To do:
Tell how many lines of the data include the word "pose". Nothing but the number belongs in the answer.

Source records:
##########
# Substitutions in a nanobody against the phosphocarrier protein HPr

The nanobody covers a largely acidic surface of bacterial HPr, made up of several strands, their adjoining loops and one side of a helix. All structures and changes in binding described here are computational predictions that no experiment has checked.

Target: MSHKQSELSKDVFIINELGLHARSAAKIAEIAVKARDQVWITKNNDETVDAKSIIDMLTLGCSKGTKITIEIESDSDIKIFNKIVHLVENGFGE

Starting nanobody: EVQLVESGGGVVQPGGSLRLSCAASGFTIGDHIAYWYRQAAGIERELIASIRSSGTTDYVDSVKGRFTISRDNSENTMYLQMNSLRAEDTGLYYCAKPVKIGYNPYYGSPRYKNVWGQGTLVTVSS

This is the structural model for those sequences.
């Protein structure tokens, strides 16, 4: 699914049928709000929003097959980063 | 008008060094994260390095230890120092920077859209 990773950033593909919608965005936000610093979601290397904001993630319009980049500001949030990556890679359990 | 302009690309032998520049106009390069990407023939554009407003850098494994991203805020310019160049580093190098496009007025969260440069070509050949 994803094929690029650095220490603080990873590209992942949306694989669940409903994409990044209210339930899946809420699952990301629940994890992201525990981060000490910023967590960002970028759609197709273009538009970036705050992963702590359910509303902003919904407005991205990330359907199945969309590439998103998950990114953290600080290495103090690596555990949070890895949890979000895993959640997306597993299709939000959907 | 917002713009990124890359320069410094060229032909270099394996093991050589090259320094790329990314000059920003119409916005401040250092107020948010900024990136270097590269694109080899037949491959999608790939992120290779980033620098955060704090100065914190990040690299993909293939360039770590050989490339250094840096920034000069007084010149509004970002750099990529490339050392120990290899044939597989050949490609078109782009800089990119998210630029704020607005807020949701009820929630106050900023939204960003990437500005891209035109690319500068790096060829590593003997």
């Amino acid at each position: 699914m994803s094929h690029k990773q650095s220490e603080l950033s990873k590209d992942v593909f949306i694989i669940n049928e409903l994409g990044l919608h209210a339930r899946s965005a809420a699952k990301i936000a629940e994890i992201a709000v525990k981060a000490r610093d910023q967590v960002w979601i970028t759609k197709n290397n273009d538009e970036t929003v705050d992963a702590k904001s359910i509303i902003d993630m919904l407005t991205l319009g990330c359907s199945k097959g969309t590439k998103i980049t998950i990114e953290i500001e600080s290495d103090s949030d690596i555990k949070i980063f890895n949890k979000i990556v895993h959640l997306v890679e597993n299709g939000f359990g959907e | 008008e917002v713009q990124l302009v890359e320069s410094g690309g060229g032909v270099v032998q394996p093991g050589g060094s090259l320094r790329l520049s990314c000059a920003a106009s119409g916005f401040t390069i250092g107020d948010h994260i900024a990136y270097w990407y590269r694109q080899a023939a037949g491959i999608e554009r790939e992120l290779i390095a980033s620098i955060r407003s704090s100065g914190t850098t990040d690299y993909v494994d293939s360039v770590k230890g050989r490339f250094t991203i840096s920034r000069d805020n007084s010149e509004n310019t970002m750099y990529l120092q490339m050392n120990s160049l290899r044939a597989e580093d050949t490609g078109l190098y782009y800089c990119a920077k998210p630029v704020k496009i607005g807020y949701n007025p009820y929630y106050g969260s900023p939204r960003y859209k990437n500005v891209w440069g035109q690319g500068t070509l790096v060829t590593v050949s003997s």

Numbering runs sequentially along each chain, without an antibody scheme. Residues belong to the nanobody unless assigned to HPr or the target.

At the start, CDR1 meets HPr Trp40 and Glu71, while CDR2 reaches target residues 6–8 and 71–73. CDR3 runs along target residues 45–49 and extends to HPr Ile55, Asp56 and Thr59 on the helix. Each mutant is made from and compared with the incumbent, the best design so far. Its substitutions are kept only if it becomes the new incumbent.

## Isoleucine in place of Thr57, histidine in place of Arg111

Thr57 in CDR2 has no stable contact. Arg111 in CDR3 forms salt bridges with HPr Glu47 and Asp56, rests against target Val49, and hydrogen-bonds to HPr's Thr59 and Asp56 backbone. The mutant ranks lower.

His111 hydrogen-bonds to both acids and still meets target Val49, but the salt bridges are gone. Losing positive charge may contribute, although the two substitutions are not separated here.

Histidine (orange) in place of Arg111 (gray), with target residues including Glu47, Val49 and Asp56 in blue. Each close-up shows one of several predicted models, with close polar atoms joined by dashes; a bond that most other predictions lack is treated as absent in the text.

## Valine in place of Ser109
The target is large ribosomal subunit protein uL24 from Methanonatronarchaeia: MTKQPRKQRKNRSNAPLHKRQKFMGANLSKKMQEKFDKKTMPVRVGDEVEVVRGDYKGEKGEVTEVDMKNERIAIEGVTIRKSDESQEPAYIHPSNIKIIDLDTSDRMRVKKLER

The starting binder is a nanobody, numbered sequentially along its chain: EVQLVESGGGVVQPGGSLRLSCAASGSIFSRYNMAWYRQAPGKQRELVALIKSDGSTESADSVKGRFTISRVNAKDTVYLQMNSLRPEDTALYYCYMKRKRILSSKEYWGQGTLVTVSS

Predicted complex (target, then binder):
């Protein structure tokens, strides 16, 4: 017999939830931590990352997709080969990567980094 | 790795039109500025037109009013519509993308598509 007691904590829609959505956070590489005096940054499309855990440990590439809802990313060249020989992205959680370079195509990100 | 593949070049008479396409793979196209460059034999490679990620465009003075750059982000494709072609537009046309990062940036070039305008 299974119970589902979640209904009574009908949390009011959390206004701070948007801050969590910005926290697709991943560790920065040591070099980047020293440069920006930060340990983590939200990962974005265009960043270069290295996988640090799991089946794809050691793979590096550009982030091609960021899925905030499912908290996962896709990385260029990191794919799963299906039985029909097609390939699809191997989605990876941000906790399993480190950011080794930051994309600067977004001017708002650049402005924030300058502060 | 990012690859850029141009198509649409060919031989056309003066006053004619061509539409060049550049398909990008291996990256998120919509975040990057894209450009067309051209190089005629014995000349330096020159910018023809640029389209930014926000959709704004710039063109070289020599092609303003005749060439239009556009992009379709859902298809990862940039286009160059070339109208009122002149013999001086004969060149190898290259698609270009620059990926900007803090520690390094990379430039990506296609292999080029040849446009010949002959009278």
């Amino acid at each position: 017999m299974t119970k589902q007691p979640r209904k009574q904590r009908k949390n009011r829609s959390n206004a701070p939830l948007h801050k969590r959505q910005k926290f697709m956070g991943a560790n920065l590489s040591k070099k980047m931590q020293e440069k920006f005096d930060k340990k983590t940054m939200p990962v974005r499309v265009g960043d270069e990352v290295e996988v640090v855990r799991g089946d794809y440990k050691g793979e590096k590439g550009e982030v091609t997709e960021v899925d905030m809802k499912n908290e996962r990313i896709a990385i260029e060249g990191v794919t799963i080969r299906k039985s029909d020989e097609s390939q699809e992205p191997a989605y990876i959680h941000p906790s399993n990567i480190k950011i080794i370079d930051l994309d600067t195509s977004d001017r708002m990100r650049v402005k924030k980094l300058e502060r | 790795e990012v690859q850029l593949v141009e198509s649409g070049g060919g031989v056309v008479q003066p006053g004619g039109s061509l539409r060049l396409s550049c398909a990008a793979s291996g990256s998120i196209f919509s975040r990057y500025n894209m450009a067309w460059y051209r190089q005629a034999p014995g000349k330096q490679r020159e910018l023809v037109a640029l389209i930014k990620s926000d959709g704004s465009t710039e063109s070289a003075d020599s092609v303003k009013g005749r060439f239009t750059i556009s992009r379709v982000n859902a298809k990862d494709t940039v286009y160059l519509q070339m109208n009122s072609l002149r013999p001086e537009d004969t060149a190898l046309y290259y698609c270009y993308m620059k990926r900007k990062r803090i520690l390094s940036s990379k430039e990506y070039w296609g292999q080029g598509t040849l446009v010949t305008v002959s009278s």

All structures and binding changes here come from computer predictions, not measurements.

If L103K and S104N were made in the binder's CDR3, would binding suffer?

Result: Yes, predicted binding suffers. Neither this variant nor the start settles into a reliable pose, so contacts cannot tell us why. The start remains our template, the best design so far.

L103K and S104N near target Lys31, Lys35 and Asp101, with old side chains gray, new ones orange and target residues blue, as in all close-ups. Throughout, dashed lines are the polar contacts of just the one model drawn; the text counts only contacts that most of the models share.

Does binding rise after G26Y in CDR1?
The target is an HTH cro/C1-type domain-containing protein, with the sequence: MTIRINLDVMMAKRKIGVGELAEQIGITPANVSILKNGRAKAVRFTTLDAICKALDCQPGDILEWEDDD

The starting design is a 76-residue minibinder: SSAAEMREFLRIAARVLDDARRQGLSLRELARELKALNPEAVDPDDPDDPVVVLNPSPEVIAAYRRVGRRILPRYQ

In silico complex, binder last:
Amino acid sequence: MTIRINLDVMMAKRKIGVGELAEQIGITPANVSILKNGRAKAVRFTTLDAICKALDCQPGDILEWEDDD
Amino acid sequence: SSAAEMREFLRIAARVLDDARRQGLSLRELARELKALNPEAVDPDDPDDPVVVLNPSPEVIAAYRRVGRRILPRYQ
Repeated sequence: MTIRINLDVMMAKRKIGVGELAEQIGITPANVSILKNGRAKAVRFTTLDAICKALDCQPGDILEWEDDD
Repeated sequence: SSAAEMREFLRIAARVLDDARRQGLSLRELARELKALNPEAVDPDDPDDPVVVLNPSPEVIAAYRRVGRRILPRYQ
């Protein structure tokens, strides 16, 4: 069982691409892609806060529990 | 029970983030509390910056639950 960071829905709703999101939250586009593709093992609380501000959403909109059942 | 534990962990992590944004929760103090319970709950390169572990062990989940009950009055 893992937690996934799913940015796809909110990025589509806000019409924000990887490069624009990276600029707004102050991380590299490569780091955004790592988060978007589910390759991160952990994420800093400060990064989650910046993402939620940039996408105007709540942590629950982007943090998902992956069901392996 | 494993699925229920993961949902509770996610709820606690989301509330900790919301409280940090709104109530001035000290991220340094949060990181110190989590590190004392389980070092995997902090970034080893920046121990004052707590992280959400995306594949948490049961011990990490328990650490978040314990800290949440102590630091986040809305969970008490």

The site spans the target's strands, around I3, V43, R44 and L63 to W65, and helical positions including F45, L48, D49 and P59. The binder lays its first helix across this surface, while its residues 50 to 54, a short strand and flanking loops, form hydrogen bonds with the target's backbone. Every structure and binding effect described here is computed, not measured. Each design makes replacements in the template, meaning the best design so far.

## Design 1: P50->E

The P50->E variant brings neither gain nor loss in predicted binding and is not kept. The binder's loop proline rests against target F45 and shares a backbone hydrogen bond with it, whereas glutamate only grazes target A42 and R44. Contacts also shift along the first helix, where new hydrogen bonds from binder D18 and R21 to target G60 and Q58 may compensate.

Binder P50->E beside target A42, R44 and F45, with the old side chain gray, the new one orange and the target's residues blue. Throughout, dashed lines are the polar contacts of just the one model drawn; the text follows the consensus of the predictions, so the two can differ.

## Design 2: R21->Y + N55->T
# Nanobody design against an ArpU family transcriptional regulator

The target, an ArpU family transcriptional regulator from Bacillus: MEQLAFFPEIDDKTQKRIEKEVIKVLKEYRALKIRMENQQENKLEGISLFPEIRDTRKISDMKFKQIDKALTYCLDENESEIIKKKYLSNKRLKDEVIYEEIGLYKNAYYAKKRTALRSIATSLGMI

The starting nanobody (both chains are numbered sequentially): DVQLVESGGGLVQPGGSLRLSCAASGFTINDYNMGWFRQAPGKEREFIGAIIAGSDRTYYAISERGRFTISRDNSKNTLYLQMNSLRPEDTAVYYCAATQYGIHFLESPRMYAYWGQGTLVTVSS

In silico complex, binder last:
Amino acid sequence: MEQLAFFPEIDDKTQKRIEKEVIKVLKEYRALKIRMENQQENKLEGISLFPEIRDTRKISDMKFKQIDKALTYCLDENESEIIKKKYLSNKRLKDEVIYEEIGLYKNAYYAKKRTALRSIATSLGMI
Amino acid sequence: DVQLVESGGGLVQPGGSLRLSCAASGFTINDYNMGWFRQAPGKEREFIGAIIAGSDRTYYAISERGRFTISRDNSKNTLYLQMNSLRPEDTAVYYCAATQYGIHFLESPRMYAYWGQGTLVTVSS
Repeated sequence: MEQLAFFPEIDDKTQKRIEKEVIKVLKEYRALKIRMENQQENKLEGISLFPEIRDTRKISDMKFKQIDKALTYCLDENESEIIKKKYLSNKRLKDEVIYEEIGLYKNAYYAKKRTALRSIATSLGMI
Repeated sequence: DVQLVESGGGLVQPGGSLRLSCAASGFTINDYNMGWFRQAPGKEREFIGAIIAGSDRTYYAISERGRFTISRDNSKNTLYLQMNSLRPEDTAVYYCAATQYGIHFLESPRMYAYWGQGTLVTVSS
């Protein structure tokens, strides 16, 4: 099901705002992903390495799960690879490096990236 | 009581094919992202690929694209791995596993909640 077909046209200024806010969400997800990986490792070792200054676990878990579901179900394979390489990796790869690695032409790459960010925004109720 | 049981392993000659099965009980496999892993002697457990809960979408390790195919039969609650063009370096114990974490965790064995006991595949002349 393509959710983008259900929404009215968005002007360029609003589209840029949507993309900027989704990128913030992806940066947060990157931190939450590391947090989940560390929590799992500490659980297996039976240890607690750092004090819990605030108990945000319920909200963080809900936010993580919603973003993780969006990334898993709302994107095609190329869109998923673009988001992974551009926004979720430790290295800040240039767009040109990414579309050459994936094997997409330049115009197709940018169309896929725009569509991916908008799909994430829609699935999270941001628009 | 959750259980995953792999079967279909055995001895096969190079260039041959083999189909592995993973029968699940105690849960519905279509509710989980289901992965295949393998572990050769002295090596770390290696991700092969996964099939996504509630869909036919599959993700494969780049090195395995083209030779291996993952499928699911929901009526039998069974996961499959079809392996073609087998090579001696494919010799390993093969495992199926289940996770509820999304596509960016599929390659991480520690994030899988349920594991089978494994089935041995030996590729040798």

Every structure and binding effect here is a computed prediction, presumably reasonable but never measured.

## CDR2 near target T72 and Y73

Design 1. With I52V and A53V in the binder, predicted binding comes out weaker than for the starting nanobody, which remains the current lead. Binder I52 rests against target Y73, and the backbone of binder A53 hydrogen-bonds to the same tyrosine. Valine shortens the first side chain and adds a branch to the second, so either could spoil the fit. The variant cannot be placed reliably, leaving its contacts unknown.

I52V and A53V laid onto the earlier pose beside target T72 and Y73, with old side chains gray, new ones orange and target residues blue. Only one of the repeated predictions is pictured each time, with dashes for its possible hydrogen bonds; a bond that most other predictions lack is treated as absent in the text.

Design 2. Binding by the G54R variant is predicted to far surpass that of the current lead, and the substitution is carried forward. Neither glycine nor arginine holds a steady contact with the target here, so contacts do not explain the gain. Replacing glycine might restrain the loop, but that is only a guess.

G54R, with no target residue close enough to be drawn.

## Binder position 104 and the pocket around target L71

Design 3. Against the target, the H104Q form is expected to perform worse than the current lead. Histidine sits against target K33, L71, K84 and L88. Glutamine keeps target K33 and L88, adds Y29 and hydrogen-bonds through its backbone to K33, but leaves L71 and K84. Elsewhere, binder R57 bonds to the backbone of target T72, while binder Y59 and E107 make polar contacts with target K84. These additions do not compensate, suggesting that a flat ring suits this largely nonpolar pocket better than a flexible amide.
##########
Written response:
2